David Henry Wilson (October 2, 1855 - December 10, 1926) was a physician and political figure in Manitoba. He represented Dufferin North from 1881 to 1888 in the Legislative Assembly of Manitoba as a Conservative.

He was born in Huntley Township, Canada West, the son of Thomas Wilson, and was educated in Pakenham and at Trinity College. Wilson practised medicine in Winnipeg for a few months in 1879 and then moved to Nelson. He was a founding member of the Manitoba Medical College, later the faculty of medicine at the University of Manitoba.

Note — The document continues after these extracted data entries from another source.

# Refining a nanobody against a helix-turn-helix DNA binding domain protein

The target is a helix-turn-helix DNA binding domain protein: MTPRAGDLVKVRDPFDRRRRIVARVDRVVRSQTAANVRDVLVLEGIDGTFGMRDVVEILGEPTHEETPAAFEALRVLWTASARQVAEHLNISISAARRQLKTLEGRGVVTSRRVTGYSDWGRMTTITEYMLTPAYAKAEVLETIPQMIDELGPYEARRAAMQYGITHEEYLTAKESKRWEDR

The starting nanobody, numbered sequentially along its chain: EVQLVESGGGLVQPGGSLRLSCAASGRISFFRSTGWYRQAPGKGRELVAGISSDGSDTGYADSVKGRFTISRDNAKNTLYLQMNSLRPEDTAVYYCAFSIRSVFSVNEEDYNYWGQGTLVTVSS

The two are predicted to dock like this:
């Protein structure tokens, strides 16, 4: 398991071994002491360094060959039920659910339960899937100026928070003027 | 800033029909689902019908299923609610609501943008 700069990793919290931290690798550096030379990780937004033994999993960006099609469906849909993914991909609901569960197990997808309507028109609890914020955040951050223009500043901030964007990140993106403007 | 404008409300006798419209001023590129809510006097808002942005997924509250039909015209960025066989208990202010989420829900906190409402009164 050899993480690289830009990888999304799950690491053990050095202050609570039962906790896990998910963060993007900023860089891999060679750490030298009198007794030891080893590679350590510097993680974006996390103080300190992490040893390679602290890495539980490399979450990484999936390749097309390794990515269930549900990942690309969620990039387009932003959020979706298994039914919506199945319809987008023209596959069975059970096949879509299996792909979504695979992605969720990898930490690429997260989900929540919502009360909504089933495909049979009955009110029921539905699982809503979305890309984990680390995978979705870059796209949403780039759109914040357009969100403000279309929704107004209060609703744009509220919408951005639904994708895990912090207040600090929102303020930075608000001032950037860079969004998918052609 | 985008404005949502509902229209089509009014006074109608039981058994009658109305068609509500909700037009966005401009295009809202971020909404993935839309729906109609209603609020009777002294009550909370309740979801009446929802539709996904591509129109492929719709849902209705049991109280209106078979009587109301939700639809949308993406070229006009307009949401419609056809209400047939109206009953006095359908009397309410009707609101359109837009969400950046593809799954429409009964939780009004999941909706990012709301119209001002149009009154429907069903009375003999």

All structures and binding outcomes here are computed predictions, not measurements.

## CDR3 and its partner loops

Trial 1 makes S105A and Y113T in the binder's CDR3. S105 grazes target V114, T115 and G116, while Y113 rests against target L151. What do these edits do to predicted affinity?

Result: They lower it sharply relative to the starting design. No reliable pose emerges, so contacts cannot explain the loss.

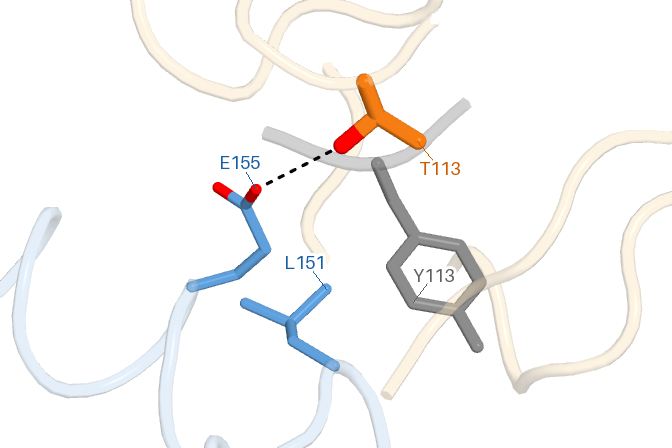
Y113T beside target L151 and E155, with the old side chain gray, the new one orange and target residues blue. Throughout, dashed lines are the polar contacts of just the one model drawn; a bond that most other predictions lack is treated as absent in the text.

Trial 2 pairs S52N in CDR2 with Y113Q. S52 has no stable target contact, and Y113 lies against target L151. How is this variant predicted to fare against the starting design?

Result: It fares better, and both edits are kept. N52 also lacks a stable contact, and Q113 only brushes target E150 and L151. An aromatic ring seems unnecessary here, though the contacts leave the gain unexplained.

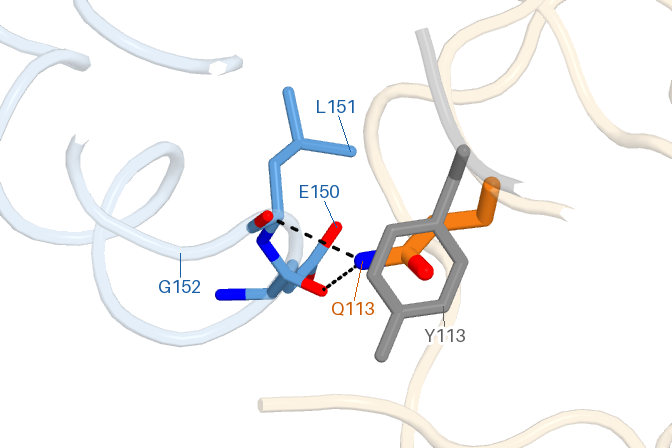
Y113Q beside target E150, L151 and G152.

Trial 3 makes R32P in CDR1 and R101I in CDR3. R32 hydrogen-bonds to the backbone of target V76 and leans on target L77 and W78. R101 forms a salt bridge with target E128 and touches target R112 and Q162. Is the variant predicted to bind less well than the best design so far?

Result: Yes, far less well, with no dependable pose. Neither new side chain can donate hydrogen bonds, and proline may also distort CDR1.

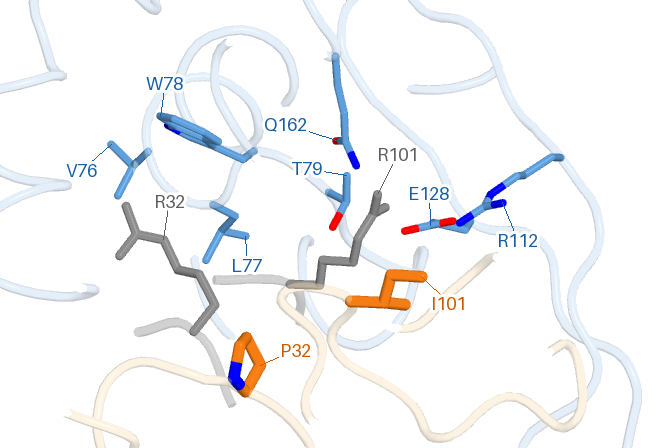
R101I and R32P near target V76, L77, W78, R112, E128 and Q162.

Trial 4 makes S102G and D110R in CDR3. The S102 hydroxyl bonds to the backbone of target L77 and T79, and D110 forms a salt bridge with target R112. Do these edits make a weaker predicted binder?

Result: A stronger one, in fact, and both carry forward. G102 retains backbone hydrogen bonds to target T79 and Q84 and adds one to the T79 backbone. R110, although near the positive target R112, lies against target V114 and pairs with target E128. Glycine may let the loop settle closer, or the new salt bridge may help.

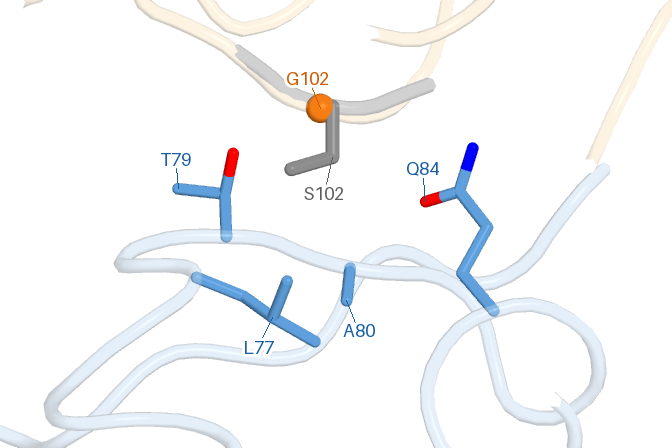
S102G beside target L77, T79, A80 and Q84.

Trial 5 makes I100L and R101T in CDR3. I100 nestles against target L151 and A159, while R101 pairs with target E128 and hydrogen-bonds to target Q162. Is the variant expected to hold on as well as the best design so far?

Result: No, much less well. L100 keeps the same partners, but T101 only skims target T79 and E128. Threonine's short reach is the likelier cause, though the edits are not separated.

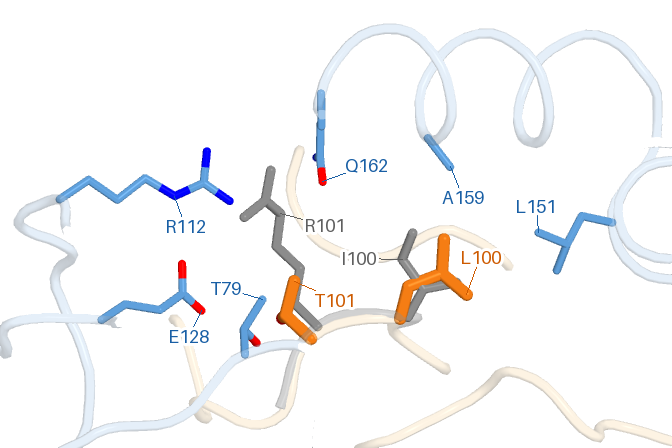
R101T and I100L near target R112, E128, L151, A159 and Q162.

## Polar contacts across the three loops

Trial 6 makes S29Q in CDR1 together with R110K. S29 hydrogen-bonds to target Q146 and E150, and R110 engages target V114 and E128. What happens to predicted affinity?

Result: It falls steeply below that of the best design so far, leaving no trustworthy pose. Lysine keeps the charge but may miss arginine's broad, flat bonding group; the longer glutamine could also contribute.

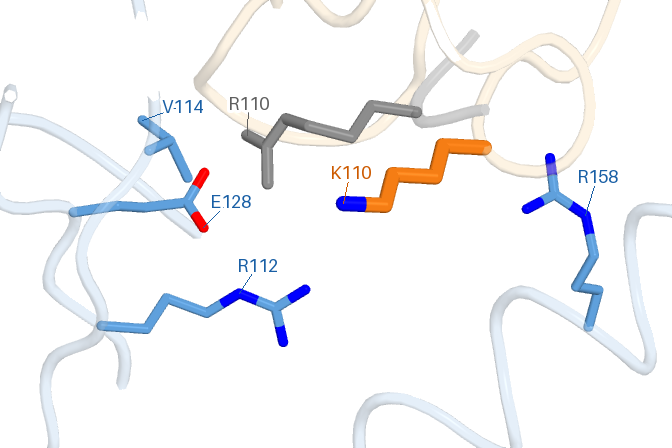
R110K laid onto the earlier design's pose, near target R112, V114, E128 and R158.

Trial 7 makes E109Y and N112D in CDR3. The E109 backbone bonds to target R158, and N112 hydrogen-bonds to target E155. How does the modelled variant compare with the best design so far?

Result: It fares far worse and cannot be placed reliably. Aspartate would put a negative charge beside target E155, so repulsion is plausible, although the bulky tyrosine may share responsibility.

He was first elected to the provincial assembly in an 1881 by-election held after Andrew Laughlin was named registrar. Wilson served in the Manitoba cabinet as Provincial Secretary and Minister of Public Works. He married Annie E. Armstrong in 1887. He served as coroner for Marquette County and was secretary-treasurer for the North Dufferin Agricultural Society.

In 1889, Wilson returned to the practice of medicine in Vancouver, retiring in 1894. He was the first president of the Vancouver Medical Association and was vice-president of the British Columbia Permanent Loan Company, the Pacific Coast Fire Insurance Company and the Royal Plate Glass Insurance Company. Wilson died in Vancouver at the age of 71.